Халек спрашивал, можно ли ему навестить своих друзей в их винодельческой «рейнской» деревушке в пустыне. По его словам, он давно уже не распрямлял свои могучие ноги. Ему бы и в голову не пришло отправиться в столь длительную поездку, если бы единственным средством передвижения для его, надо сказать, крупной особы был тесный колесный пароходик — три дня сушеной говядины и вареных бобов! — который заходит в порт недалеко от Лос-Анджелеса, а потом — ту-ту-ту-у! — оставшиеся тридцать миль. Представьте такую картину, писал он. Когда немцы отправились на юг в 1859 году (тогда он познакомился с некоторыми из них, этими трудолюбивыми болванами; забавно было бы увидеть их теперь), их судно прошло мимо Лос-Анджелеса и бросило якорь в трех милях от того места, где должен был появиться Анахайм. Колонистов доставили к берегу в гребной шлюпке. И там, по пояс в воде, их ждала группа бедняг-индейцев, нанятых теми двумя сметливыми немцами, владельцами виноторговой компании в Лос-Анджелесе, где покупали акции жители Сан-Франциско. Индейцы посадили себе на плечи всех немцев, немок и немчат и перенесли на сушу. Но эти былинные дни давно канули в Лету (хотя он и не прочь увидеть того дюжего детину, у которого хватило бы силы донести его до берега!), и поскольку теперь в Лос-Анджелес ходит поезд, то ему не терпится совершить эту поездку. Но он вовсе не собирается им навязываться, поскольку не привык спать в палатке или бревенчатом срубе и предполагает остановиться в гостинице, однако хочет приехать к ним в гости, с позволения дражайшей мадам Марыны. Просто попробовать винца, весело добавлял он.
Не привезти ли им чего-нибудь из Сан-Франциско?
Не могло быть и речи о том, чтобы их гость остановился в «Плантаторах». Марына и Богдан вынесли из гостиной софу и заменили ее кроватью; во время визита Петр будет спать на кухне вместе с Анелой. Марына презирала ту часть себя, которая хотела произвести впечатление на Халека (точнее, не разочаровать его), но была убеждена в том, что совместные усилия привести новый дом в порядок сделают его жильцов увереннее в себе. Она воспользовалась его приездом, чтобы заставить всех выполнить те работы, которые они уже давно откладывали. Нужно починить курятник (их крупный гость наверняка потребует четыре яйца на завтрак); перекрасить дом, начистить мебель, распаковать оставшиеся книги — работу на ферме пока пришлось отложить, и все думали лишь о том, как подготовить дом к приему гостя.
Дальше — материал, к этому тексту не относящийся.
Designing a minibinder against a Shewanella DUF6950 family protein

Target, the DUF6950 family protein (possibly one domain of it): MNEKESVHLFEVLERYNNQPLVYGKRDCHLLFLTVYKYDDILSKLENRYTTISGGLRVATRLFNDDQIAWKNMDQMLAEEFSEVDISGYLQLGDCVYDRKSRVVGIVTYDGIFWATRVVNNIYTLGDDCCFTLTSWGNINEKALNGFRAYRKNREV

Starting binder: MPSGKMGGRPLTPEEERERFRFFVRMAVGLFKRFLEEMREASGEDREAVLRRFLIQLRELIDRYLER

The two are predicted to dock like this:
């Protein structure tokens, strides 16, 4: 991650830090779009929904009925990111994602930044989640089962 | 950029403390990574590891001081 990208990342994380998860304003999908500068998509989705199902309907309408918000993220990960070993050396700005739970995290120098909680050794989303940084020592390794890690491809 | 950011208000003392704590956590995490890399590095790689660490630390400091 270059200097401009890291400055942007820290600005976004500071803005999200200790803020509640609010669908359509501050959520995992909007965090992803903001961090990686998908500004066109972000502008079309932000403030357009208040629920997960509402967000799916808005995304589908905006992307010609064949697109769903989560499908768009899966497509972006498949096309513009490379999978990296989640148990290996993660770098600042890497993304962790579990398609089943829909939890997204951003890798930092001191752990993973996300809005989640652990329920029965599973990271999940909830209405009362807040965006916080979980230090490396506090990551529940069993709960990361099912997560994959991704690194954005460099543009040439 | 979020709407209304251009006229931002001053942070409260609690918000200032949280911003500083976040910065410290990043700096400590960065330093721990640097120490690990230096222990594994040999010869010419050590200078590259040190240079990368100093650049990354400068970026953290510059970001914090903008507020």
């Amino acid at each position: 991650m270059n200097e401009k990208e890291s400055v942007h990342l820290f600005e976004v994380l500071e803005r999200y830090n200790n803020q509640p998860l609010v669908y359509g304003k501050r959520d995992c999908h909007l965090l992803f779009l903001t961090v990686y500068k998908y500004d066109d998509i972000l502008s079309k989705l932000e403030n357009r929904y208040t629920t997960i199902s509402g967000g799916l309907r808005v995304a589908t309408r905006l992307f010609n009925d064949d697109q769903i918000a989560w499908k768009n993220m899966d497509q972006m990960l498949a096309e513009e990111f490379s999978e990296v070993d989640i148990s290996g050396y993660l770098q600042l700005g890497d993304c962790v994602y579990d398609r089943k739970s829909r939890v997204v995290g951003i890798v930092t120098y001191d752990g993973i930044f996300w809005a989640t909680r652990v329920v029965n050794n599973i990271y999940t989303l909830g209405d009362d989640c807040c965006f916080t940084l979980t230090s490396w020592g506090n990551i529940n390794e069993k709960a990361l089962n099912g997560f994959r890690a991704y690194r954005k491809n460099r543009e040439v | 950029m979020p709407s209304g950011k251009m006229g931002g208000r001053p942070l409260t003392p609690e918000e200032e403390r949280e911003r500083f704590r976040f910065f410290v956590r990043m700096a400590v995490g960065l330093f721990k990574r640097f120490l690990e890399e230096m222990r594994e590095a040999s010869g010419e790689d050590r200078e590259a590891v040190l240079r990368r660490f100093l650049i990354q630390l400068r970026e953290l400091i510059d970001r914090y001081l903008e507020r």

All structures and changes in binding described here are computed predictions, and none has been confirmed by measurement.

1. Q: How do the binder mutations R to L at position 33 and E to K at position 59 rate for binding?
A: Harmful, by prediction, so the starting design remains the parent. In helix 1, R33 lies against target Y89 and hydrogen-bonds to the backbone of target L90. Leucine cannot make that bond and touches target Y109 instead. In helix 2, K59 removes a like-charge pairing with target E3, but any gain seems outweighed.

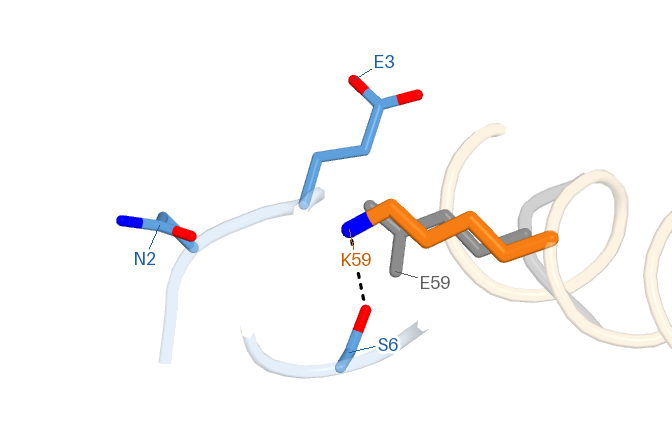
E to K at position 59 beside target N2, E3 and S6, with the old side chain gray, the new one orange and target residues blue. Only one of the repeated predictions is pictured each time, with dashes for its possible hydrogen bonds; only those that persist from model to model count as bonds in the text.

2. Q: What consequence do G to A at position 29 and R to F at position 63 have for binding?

Необходимо как следует заполнить кладовую — туда поставили бутылки с хорошими агардьенте и текилой, купленные в мексиканском поселке (Халек наверняка будет воротить нос от анахаймского изобилия немецких сортов пива). Неделю спустя, оставив Дануту и Барбару раскладывать срезанный олеандр по симпатичным индейским корзинкам, Марына вместе с Богданом поехала в коляске на железнодорожную станцию. Их гость вышел из поезда и показался еще крупнее, чем обычно, — с кучей коробок, обвязанных коричневой бечевкой. В них он привез газеты из Польши, книги, платки и женские шкатулки для духов, кружевную накидку для Марыны, оловянных солдатиков для Петра, а также куклы и леденцы для маленьких девочек.